The prerequisite for this is to be willing to really recognize the spiritual in the human being. This does not mean the “spiritual” that is experienced in the soul. This has a relatively great independence from the body. Its laws are moral, aesthetic and logical. When it comes to these, one does not ask what is going on in the body, but one treats the soul as independent of the body.

But everything physical, human and non-human, is based on something spiritual. The fact that this is either not admitted at all for the physical nature, or that the spiritual in the physical is not considered appropriate for scientific treatment, stems only from the fact that at present scientific knowledge is taken almost exclusively from inanimate (inorganic) nature. And one also stops at this when considering the living, the sentient, the conscious. One simply seeks to recognize how the processes observable in the inorganic continue to work in the plant, animal, and human organism.

This leads to scientific illusions. It is true that in an inorganic substance one cannot initially discover a spiritual element. The inorganic substance alone has come into being. And if one looks in spirit at its origin, one also finds the spirit at work.

Take arsenic, for example. As it is found, it shows no spiritual element. It exists in itself in grape-like and kidney-shaped forms. As it appears there, it proves to be the result of processes that are the expression of a spiritual. This spiritual has been at work in the past in the formation of the earth. Only the physical form of the arsenic remains from this effect. It stands there like the memory of a past spiritual effect.

In the human organism, this spiritual effect is still present as a present one. It is as if the premature arsenic effect had been stored by the earth formation in this organism.
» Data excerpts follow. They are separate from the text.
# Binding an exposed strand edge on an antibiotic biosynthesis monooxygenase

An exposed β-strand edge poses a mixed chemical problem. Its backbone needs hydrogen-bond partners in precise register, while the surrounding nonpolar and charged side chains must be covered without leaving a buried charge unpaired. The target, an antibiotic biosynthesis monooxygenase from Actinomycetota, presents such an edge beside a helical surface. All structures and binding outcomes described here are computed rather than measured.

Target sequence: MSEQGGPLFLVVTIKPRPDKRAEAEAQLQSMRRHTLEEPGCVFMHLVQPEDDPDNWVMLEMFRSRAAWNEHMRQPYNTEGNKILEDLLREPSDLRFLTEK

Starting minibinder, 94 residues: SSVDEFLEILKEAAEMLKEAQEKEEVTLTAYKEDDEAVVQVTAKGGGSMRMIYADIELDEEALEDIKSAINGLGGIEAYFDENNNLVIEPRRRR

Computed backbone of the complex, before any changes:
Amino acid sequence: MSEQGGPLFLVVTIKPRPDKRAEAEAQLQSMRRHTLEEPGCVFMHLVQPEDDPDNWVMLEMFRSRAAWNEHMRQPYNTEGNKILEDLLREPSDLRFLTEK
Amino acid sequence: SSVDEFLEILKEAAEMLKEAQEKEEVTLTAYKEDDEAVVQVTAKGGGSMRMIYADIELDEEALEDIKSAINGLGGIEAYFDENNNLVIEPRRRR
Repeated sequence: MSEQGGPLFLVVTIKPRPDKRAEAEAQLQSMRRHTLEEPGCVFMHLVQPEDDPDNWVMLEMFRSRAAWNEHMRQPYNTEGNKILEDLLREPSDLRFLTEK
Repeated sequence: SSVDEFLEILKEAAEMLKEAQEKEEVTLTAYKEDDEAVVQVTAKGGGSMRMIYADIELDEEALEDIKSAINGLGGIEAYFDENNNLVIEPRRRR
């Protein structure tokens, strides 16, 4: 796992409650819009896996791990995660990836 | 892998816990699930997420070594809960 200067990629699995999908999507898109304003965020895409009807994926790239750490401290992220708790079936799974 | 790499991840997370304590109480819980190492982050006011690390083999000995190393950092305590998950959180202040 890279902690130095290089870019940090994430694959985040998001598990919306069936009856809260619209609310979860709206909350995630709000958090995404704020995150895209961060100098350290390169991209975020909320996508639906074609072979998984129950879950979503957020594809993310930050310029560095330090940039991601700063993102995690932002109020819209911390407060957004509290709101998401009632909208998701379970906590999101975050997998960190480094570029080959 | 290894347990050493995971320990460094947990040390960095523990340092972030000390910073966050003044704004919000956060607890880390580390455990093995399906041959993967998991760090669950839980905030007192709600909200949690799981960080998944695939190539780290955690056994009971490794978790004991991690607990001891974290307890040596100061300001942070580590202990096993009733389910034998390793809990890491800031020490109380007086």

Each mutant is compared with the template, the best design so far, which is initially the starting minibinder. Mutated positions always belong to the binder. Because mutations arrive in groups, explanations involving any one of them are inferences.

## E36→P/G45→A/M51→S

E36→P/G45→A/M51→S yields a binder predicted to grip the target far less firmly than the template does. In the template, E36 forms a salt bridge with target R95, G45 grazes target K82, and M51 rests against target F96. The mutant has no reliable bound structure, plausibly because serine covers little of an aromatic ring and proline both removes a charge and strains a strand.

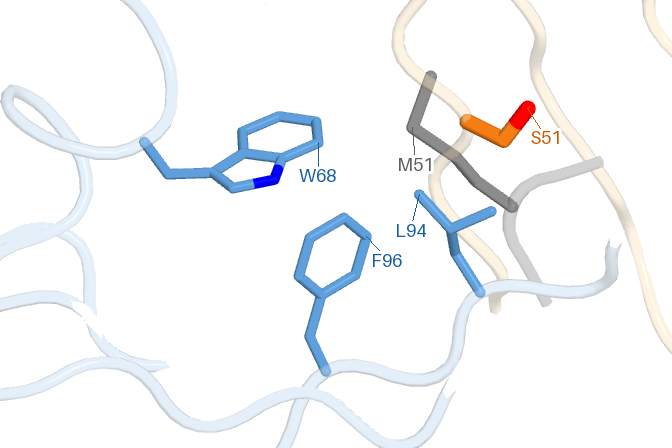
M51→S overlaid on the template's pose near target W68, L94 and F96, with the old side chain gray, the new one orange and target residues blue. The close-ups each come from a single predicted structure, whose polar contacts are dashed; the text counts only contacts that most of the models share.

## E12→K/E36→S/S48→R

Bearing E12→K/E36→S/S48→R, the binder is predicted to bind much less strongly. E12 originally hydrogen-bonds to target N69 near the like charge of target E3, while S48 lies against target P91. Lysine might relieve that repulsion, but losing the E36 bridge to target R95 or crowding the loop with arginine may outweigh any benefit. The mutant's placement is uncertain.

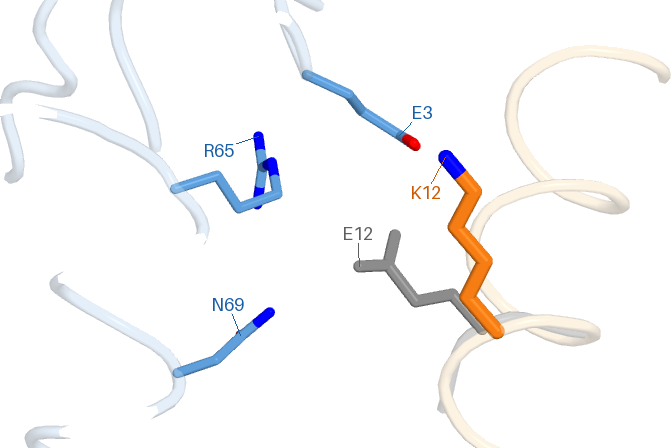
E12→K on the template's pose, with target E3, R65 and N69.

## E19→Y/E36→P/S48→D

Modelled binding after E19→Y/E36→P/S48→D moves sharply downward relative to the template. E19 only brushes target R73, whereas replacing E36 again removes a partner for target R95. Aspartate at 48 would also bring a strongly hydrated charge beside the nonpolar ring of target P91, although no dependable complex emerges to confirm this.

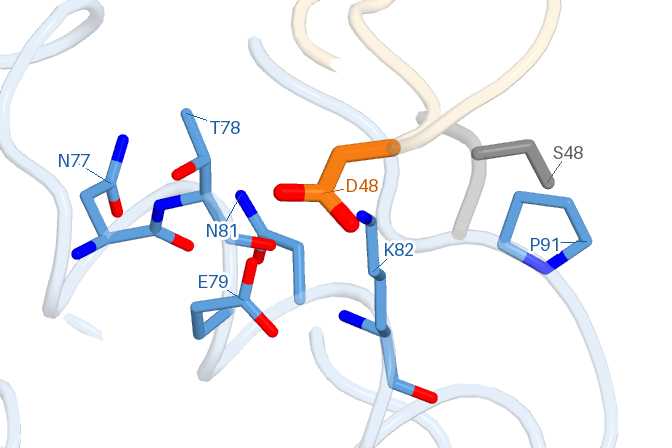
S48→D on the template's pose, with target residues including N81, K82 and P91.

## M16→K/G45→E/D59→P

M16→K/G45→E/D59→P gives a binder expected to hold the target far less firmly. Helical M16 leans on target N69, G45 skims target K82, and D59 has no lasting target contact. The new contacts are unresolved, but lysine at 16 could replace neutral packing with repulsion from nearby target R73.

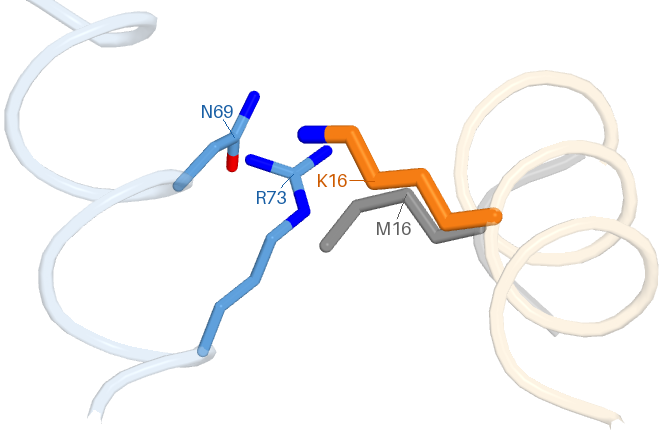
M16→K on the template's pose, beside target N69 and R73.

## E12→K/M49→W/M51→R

Certain organs, which take shape in the organism with certain outlines, develop out of the liquid and gaseous parts of the organism, in which they do not have fixed outlines. The power by which this happens is the same as that which was at work in the formation of the arsenic. These human organs are on the way to becoming what occurs in the inorganic world as the lifeless arsenic. They do not become such only because they are in the organism and thus do not complete the process of becoming arsenic.

Two things can now happen. On its way to becoming arsenic, an organ can lose its connection with the spiritual part of the organism. It then progresses too far in this process of becoming arsenic. If, under certain conditions, the organism is supplied with substances containing protein, for example, the connection between the physical process in the organ and the spiritual part of the organism can be restored. The protein-containing substance proves to be a remedy.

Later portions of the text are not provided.